▶ EXERCISE INSTRUCTIONS: Take the entries that follow and return exactly the lines from the one holding "Asp61→Phe near target" through the one holding "3. Lys28→Glu reversed", both included. Nothing else is needed.

▶ THE INPUT:
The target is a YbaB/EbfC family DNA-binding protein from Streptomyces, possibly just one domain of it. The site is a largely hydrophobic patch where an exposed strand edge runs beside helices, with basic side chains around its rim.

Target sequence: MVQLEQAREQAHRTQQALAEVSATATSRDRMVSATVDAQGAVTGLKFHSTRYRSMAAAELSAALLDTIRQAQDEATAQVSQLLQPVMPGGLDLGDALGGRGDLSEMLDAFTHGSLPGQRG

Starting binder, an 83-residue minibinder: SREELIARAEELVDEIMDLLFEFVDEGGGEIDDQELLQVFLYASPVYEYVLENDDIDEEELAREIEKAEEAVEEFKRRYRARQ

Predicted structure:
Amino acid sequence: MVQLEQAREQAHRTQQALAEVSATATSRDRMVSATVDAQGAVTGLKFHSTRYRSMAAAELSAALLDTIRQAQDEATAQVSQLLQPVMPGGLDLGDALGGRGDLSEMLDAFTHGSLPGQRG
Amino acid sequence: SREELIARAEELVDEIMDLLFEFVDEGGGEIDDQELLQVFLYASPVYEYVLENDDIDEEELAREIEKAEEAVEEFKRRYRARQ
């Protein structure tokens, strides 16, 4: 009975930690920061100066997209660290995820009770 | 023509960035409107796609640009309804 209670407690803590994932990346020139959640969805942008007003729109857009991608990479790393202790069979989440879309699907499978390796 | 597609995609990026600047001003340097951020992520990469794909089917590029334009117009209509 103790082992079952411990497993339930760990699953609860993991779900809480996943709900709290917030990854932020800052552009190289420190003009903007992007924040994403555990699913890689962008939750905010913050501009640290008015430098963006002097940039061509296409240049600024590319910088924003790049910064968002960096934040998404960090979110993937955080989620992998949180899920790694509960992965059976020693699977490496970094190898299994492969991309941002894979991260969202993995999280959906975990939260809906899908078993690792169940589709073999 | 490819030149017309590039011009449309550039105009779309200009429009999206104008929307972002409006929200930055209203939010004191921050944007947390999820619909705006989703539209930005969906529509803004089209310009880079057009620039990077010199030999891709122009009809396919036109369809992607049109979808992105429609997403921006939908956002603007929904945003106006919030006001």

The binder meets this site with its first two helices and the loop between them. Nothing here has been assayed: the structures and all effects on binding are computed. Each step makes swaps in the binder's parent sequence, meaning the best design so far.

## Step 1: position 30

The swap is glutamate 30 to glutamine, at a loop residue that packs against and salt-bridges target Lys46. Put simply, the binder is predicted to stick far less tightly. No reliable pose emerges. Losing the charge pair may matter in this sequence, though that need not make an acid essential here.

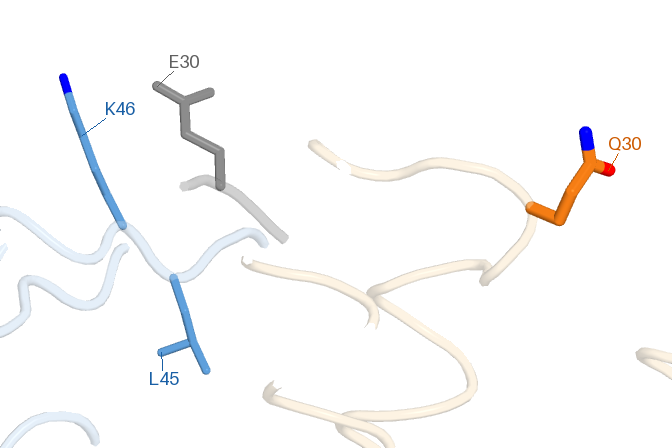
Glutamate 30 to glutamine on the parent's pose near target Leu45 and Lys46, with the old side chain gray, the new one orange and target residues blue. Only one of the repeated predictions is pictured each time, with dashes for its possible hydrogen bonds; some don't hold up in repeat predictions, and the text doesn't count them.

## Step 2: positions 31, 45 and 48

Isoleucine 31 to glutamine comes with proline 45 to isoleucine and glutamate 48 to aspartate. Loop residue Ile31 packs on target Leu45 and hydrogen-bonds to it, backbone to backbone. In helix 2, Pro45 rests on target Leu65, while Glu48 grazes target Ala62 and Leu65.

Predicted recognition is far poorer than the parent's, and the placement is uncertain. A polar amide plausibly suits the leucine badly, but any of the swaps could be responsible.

...

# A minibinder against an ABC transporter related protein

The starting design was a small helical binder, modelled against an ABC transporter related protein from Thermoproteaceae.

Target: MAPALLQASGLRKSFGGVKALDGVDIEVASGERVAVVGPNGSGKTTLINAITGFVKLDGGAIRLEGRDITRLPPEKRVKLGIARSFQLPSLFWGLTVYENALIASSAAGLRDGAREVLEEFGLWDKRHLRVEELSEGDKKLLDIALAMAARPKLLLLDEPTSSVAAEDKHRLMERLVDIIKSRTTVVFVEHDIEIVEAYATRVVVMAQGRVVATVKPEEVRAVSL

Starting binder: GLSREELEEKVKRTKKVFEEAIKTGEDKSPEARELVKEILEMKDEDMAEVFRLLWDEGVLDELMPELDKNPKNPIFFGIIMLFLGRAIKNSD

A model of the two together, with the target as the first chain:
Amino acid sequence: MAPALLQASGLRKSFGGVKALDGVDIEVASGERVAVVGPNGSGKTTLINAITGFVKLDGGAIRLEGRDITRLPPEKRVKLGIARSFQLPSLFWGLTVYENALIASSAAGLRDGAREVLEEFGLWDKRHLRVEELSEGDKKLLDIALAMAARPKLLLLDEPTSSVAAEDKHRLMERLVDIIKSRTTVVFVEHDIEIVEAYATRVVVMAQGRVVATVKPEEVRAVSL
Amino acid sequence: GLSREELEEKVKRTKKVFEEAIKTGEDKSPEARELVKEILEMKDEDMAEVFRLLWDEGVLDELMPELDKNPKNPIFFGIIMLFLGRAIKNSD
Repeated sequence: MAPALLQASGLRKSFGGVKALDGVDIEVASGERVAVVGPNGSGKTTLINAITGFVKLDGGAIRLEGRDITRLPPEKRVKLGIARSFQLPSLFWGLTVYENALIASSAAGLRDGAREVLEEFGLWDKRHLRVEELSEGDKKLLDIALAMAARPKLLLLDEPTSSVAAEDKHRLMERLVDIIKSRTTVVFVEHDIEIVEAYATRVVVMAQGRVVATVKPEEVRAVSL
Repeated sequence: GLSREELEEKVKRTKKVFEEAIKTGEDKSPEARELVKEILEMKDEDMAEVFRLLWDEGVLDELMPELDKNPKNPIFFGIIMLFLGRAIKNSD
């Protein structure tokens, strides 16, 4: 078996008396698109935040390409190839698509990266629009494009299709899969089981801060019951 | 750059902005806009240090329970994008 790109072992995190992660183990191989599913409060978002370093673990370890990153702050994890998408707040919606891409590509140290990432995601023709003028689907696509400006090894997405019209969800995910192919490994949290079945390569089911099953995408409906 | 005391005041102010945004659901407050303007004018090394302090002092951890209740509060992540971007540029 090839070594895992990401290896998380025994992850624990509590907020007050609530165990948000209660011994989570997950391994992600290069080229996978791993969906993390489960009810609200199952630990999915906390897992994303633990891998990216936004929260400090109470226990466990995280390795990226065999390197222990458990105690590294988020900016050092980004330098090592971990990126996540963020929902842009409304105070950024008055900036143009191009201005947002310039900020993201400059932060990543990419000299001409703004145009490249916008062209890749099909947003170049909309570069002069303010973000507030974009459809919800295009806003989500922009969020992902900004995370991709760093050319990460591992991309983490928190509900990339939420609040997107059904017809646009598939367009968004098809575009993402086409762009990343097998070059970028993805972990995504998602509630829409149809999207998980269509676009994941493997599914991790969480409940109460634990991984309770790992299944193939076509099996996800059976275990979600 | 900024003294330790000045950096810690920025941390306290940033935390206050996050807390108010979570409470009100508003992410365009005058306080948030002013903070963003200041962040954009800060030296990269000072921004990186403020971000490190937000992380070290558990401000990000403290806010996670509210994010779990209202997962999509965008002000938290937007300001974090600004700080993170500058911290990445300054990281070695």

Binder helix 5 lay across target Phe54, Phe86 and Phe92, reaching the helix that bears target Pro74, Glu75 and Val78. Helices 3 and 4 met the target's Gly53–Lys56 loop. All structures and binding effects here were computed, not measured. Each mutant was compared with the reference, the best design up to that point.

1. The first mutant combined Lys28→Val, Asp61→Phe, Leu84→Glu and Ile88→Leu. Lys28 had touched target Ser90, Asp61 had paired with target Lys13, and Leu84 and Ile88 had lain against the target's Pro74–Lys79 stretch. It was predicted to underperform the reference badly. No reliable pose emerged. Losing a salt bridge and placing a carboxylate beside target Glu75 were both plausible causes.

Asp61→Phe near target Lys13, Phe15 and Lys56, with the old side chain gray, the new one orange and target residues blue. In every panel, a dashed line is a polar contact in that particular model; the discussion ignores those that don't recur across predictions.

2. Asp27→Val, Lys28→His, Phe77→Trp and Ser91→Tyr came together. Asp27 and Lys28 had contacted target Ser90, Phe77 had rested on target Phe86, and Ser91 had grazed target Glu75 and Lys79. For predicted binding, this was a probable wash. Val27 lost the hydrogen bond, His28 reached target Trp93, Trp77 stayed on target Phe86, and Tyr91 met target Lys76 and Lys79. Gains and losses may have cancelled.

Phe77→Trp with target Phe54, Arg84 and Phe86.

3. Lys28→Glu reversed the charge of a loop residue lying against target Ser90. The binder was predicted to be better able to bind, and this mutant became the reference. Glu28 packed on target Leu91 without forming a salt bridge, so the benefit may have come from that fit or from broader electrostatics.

▶ ANSWER BOX:
Asp61→Phe near target Lys13, Phe15 and Lys56, with the old side chain gray, the new one orange and target residues blue. In every panel, a dashed line is a polar contact in that particular model; the discussion ignores those that don't recur across predictions.

2. Asp27→Val, Lys28→His, Phe77→Trp and Ser91→Tyr came together. Asp27 and Lys28 had contacted target Ser90, Phe77 had rested on target Phe86, and Ser91 had grazed target Glu75 and Lys79. For predicted binding, this was a probable wash. Val27 lost the hydrogen bond, His28 reached target Trp93, Trp77 stayed on target Phe86, and Tyr91 met target Lys76 and Lys79. Gains and losses may have cancelled.

Phe77→Trp with target Phe54, Arg84 and Phe86.

3. Lys28→Glu reversed the charge of a loop residue lying against target Ser90. The binder was predicted to be better able to bind, and this mutant became the reference. Glu28 packed on target Leu91 without forming a salt bridge, so the benefit may have come from that fit or from broader electrostatics.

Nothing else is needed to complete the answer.